**WORK TO BE COMPLETED:** Copy every line below that has the word "Researcher" in it.

--- INPUT DATA Enclosed Below ---

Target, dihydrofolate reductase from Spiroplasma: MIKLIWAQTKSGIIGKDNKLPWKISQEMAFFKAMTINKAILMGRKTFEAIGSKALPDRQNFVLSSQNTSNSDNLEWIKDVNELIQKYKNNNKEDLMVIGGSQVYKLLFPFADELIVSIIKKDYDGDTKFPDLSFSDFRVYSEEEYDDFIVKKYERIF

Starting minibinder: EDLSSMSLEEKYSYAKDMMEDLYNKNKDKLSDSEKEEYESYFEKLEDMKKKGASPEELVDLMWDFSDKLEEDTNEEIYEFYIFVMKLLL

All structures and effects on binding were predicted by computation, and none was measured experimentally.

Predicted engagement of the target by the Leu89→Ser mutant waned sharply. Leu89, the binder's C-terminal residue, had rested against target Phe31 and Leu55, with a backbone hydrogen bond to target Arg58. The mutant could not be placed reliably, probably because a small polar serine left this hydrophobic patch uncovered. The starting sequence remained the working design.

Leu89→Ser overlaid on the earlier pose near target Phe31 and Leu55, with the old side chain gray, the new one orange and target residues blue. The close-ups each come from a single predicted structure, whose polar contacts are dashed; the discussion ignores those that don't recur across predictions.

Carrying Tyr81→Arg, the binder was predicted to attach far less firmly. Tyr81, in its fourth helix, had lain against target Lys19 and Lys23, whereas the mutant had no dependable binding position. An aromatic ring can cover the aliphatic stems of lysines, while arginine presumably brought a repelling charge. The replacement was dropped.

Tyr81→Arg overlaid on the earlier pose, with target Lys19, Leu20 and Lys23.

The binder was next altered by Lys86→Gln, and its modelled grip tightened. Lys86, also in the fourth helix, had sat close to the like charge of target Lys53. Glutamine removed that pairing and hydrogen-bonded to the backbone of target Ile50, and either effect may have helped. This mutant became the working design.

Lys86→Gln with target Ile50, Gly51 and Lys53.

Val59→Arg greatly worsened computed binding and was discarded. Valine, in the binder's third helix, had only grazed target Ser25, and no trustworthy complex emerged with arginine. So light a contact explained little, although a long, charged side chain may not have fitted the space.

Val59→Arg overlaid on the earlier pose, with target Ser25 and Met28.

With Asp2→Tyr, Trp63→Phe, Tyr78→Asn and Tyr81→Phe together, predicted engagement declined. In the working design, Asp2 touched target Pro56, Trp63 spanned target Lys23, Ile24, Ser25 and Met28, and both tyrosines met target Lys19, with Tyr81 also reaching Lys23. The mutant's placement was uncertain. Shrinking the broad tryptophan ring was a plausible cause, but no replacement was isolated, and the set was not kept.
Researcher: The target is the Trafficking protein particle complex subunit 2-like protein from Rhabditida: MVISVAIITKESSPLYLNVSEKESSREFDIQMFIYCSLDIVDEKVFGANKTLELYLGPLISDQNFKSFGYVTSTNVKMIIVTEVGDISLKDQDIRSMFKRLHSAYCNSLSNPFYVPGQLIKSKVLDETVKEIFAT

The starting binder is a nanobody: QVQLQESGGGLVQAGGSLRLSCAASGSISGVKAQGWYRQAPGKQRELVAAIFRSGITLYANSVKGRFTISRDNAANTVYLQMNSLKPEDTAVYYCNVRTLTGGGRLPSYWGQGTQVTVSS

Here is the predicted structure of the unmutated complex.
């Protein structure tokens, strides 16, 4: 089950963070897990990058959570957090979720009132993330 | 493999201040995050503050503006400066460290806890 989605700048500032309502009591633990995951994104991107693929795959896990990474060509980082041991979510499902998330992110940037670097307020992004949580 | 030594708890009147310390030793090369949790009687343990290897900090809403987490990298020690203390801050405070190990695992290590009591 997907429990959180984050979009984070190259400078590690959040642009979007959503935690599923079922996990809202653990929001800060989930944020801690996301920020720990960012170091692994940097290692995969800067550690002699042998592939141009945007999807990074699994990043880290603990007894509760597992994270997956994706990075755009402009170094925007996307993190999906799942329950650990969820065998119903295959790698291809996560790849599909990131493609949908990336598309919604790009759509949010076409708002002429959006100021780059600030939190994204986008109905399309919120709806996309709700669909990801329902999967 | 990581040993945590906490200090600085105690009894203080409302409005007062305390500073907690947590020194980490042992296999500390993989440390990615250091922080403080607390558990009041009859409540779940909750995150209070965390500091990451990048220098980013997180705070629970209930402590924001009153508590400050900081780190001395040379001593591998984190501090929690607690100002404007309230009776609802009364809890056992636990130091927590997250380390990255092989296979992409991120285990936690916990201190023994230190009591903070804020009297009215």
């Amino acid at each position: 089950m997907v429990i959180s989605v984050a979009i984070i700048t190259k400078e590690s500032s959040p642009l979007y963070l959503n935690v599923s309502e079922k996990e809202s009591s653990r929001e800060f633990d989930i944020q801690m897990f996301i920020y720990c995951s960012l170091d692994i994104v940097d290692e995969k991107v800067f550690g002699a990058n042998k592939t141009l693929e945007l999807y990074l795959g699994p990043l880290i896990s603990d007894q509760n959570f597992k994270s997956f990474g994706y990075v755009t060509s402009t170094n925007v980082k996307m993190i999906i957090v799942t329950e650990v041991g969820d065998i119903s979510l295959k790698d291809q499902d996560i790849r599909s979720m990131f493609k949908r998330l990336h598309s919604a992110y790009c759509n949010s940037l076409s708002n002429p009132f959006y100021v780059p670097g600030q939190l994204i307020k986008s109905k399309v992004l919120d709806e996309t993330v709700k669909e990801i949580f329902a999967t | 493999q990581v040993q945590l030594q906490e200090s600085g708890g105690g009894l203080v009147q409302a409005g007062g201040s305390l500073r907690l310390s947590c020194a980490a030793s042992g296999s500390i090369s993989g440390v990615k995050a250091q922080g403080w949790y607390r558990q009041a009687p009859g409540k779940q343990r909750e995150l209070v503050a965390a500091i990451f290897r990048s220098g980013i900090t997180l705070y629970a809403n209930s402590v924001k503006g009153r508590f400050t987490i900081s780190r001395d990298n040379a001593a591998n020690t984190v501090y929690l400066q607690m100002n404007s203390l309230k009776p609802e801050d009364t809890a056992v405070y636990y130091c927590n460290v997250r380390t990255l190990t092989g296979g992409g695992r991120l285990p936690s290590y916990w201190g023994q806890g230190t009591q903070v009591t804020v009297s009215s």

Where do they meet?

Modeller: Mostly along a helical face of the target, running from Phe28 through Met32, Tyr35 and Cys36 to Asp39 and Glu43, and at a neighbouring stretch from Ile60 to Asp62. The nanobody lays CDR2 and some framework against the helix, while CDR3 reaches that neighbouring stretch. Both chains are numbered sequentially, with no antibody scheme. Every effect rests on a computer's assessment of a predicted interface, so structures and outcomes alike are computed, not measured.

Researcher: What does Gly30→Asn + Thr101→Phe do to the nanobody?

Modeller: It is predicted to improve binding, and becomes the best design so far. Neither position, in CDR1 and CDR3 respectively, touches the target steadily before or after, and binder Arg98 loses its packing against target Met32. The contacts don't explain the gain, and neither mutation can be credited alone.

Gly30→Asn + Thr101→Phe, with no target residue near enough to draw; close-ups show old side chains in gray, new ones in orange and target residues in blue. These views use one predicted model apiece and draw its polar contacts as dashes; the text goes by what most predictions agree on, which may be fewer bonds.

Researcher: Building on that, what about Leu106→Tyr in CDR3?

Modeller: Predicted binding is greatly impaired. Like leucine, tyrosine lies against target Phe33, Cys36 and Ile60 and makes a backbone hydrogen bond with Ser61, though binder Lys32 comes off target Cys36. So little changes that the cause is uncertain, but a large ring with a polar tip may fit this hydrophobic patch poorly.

--- End of Enclosed INPUT DATA ---

**OUTPUT:**
Researcher: The target is the Trafficking protein particle complex subunit 2-like protein from Rhabditida: MVISVAIITKESSPLYLNVSEKESSREFDIQMFIYCSLDIVDEKVFGANKTLELYLGPLISDQNFKSFGYVTSTNVKMIIVTEVGDISLKDQDIRSMFKRLHSAYCNSLSNPFYVPGQLIKSKVLDETVKEIFAT
Researcher: What does Gly30→Asn + Thr101→Phe do to the nanobody?
Researcher: Building on that, what about Leu106→Tyr in CDR3?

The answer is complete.